The DOC communicates delegation decisions for new PPGs or additional lines of business, as well as any recommendations and requests for root cause analysis and/or corrective action plans, to the PPG in writing by a series of standardized letters. The letters describe the functions or activities for which delegation is approved or denied, a delegation agreement, a delineation of the responsibilities of the PPG and the health plan, and the time frames for responses and submission of any required corrective plans. Health Net always remains accountable for all care and service delivered to members.

Delegation agreements for existing delegates are updated and signed as needed.

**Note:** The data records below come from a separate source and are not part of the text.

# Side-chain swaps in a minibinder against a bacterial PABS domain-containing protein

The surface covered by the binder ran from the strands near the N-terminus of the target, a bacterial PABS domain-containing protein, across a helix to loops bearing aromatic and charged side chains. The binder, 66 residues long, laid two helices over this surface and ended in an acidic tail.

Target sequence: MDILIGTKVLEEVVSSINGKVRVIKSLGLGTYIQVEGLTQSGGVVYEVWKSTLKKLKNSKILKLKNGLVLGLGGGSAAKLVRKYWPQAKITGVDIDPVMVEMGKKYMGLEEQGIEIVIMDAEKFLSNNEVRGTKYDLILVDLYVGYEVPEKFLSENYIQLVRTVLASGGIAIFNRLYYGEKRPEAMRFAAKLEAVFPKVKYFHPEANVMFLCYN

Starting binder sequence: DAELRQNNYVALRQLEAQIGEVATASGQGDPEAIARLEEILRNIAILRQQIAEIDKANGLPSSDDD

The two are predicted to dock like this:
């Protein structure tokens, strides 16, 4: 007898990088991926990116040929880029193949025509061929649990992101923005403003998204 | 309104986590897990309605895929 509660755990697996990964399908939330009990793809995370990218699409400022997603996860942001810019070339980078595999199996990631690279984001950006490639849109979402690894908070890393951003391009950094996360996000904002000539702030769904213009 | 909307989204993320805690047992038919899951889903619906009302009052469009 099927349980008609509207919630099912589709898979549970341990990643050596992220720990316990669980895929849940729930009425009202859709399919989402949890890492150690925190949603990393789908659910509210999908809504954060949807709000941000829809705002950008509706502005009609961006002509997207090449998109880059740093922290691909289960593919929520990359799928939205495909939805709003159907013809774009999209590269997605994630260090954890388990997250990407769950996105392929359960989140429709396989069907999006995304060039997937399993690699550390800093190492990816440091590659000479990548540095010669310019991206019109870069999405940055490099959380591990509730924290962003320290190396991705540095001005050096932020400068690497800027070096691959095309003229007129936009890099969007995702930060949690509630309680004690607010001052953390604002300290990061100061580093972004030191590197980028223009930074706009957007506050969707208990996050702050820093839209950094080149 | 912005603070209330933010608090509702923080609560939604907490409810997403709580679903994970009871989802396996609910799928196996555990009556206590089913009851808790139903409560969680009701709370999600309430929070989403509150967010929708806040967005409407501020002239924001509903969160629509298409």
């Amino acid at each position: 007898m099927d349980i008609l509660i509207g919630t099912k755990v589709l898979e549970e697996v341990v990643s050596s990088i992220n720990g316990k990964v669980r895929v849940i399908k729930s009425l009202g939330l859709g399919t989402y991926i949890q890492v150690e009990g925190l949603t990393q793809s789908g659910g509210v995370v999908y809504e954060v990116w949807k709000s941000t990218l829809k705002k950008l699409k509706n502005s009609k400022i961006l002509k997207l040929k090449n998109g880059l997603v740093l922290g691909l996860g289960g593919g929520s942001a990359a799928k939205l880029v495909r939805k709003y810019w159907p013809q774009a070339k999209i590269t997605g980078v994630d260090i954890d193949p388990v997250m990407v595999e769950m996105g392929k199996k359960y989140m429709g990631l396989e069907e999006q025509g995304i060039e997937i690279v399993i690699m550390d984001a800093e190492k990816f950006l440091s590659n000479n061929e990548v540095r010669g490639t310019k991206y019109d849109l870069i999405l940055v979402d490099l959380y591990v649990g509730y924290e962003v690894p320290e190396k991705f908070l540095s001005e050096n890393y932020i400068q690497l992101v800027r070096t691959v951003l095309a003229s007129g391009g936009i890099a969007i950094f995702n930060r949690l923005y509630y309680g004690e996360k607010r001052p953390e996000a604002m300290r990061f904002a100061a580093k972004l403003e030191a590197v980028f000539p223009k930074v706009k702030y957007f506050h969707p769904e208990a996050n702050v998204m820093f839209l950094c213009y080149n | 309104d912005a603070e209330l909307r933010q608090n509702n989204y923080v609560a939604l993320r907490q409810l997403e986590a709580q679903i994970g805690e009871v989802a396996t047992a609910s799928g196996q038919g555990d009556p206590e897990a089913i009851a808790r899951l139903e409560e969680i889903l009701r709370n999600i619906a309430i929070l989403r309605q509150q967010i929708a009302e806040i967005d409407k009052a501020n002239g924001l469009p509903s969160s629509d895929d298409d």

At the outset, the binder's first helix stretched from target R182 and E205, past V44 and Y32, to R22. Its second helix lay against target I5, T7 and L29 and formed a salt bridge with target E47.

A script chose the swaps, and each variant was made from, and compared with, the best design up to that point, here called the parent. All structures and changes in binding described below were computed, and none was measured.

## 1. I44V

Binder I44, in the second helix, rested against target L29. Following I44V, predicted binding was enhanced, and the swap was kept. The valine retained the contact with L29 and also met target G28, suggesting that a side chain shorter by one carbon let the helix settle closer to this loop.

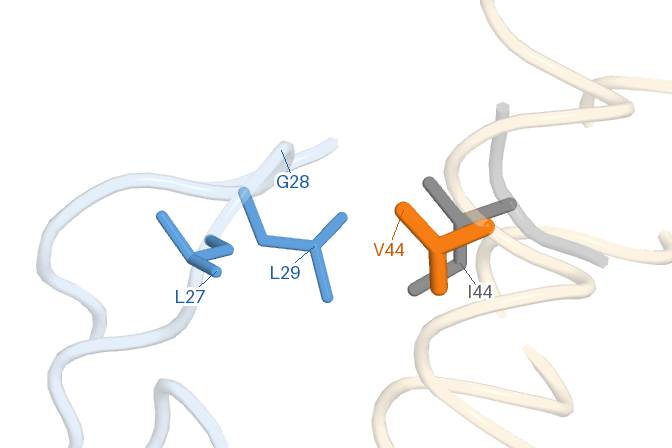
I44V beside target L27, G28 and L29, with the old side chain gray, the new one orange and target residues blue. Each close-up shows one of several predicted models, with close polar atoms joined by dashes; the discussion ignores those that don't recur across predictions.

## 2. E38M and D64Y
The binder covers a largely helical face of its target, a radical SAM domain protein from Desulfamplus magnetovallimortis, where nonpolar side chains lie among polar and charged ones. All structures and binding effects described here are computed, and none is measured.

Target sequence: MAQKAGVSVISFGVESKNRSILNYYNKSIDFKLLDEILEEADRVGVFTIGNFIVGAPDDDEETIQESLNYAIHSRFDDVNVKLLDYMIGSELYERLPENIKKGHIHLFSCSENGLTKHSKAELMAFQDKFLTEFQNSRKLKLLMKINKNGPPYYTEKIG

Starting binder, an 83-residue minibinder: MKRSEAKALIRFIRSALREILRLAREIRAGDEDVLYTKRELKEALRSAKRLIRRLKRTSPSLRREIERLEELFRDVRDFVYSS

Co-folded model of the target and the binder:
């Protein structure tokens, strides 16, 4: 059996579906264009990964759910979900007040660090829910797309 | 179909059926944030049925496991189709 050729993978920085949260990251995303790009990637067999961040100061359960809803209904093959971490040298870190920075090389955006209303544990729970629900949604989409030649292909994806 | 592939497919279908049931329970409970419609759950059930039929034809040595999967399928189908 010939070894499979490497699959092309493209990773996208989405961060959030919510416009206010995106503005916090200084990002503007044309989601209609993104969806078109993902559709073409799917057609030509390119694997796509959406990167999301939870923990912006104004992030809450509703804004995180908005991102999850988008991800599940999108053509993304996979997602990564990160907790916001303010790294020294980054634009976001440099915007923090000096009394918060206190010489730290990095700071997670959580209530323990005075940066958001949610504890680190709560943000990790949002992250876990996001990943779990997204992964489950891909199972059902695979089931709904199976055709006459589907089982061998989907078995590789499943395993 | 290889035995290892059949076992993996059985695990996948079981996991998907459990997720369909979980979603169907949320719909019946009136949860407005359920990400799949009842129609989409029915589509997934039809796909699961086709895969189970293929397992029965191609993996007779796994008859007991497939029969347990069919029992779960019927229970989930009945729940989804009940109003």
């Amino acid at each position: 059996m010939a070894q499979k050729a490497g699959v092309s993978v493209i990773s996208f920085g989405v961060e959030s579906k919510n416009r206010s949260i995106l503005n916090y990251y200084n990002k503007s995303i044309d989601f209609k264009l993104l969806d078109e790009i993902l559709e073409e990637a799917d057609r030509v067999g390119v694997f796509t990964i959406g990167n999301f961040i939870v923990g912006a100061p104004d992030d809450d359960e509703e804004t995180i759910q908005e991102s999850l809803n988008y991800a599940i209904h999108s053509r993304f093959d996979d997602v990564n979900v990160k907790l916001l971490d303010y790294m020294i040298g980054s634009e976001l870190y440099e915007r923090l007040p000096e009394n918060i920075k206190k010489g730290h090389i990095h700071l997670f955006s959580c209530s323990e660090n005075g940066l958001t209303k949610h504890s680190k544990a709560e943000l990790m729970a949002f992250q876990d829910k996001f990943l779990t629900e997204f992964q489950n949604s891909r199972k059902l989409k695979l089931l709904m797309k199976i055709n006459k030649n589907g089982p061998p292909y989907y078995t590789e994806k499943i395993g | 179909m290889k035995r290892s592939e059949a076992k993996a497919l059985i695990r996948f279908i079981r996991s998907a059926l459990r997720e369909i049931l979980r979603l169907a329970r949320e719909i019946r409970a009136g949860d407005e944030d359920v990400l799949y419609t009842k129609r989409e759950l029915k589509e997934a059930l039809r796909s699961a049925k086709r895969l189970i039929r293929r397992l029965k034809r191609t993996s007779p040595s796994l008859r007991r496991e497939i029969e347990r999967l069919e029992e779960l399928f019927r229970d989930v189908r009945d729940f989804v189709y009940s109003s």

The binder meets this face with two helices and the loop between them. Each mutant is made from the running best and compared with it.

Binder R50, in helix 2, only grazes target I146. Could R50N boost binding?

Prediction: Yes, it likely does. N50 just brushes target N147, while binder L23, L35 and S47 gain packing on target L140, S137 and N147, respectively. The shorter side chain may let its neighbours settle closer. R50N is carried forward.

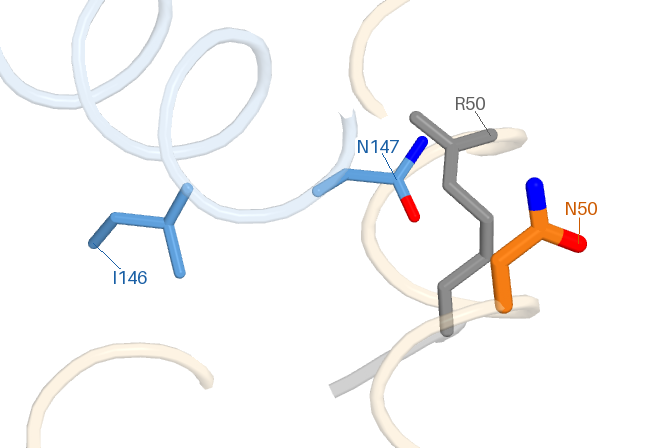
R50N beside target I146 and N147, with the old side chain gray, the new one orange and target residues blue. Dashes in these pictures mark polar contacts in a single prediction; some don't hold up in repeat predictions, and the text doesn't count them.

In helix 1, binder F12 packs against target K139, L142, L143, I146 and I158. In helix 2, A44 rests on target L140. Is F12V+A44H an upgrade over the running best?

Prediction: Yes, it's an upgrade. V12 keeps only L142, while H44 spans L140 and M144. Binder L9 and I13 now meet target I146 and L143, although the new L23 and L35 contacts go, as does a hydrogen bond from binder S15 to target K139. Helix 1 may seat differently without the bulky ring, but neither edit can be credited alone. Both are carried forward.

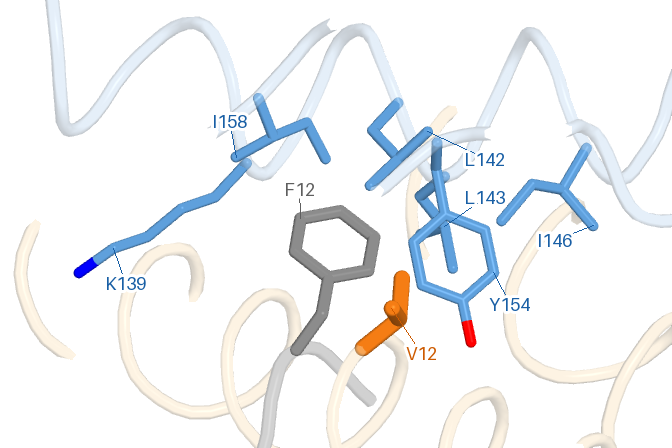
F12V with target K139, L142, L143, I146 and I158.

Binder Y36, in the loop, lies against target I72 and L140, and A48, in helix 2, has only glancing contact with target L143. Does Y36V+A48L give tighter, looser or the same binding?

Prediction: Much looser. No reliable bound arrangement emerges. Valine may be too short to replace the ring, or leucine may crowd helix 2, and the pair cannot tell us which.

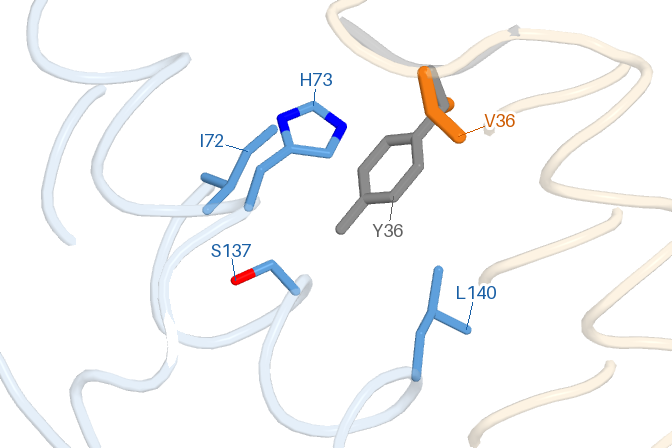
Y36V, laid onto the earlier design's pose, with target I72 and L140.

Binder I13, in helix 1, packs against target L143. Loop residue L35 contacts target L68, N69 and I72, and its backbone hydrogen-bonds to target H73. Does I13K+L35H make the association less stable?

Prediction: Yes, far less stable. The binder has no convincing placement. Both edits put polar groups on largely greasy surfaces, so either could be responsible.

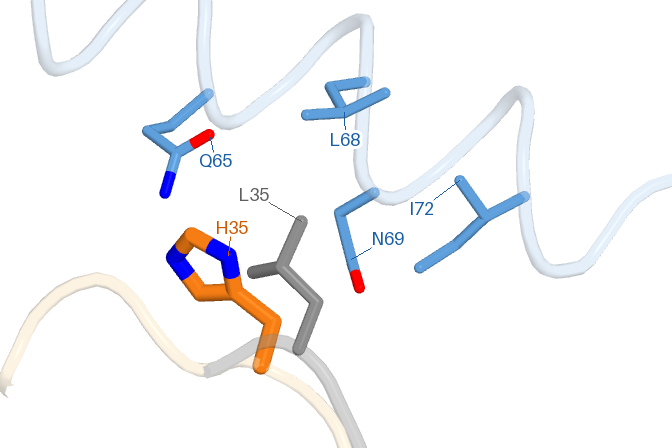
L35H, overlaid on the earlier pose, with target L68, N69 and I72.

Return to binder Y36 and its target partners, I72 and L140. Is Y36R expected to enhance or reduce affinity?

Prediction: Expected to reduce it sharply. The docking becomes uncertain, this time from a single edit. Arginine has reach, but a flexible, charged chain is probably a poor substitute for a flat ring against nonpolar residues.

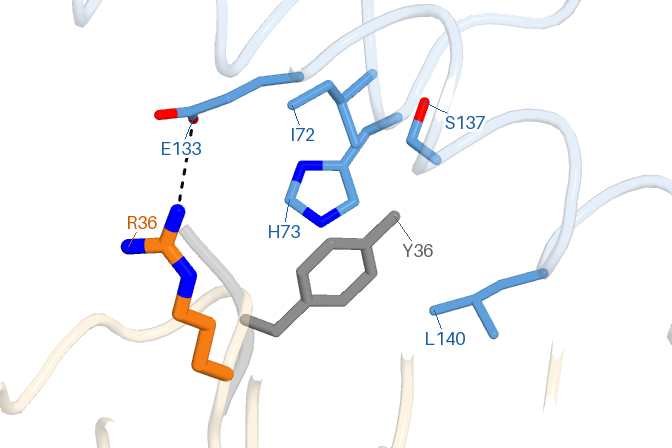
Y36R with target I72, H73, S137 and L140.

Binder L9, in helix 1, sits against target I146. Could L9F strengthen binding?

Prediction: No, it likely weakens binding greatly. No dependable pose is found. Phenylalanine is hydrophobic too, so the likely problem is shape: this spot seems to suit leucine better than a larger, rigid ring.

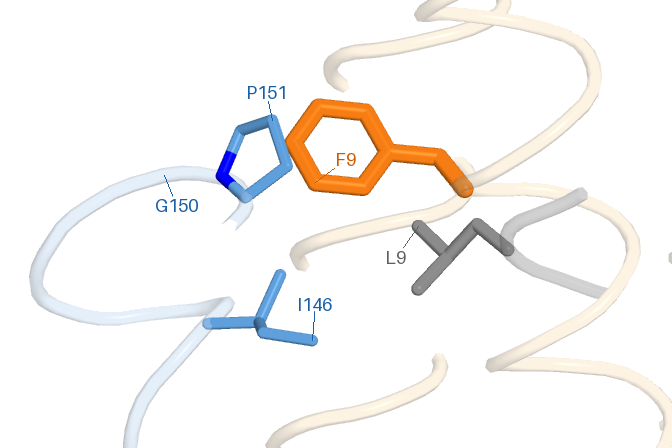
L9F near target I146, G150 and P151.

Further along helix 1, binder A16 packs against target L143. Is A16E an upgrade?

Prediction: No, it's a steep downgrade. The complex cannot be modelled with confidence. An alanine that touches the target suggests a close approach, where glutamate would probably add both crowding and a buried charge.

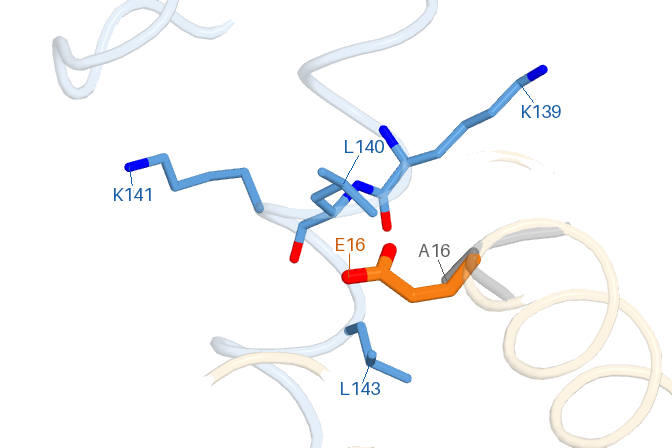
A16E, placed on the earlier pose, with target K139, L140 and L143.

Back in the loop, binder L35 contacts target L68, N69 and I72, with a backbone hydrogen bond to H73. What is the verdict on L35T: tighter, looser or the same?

Health Net and PPGs may schedule operations meetings based on PPG requests or business needs identified by Health Net. Other criteria affecting PPG performance may necessitate additional meetings as determined by representatives. The meetings are multidisciplinary and provide a forum for both parties to discuss operational issues and PPG performance measures, which may include: access audit results, accreditation updates, UM audit results, care management audit results, appeals and grievance issues, denial issues, medical management issues, claims issues, eligibility, encounter data submission, pharmacy issues, required submissions report, provider profiles, and other information relevant to the member population served. Representatives from the PPG, Health Net and participating hospitals (if any) are included in the meetings.

Screening of prospective, concurrent and retrospective quality issues is conducted by the Quality Improvement staff upon notification of potential quality of care concerns. Indicators that may be reviewed include:

  • Access - delay in authorization
  • Access - delay in diagnosis
  • Access - delay in service
  • Communication
  • Continuity of care
  • Denial or delay of referral or authorization
  • Denial of treatment
  • Emergency services
  • Encounter data submission
  • Financial viability
  • Inadequate care
  • Inappropriate care or treatment
  • Inappropriate denial of treatment
  • Messy or unsanitary environment
  • Misdiagnosis or inability to diagnose
  • PPG claims and UM timeliness
  • Physician incentive plan reporting
  • Provider education
  • Refusal to treat or care for members
  • Rude, inappropriate or insensitive behavior
  • Satellite addition and deletion
  • Unprofessional and unethical behavior
  • Urgent issues
  • Utilization, credentialing and claims delegation oversight

Transitioning Delegated Functions

Delegated providers interested in transitioning any of their delegated functions, such as utilization management, claims, care management, or credentialing, to a new or different subcontracted entity or management services organization (MSO) must request approval from Health Net a minimum of 90 calendar days in advance of the anticipated transition date.

Submit written requests to your Provider Network Management (PNM) representative at least 90 calendar days in advance of the transition with the following information:

  • Name of the new entity
  • Delegated functions to transition to the new entity
  • Contact name with contact information at the new entity
  • Date of proposed transition

Approval or denial of the delegation transition to another entity is provided by Health Net once Health Net performs a comprehensive assessment and evaluation of the new entity.

Delegated providers are prohibited from initiating any transition plans to the new entity without Health Net's prior approval. Failure to comply with adequate notification and approval can jeopardize a provider's participation in Health Net's provider network.

Revoking Delegation

The DOC may, prior to any of the steps discussed in the Corrective Action Plan topic, decide to revoke delegation or send Health Net staff to the PPG for oversight and to assist in achieving compliance. When revoking delegation, Health Net follows written policies and procedures to ensure that there is no adverse effect on members.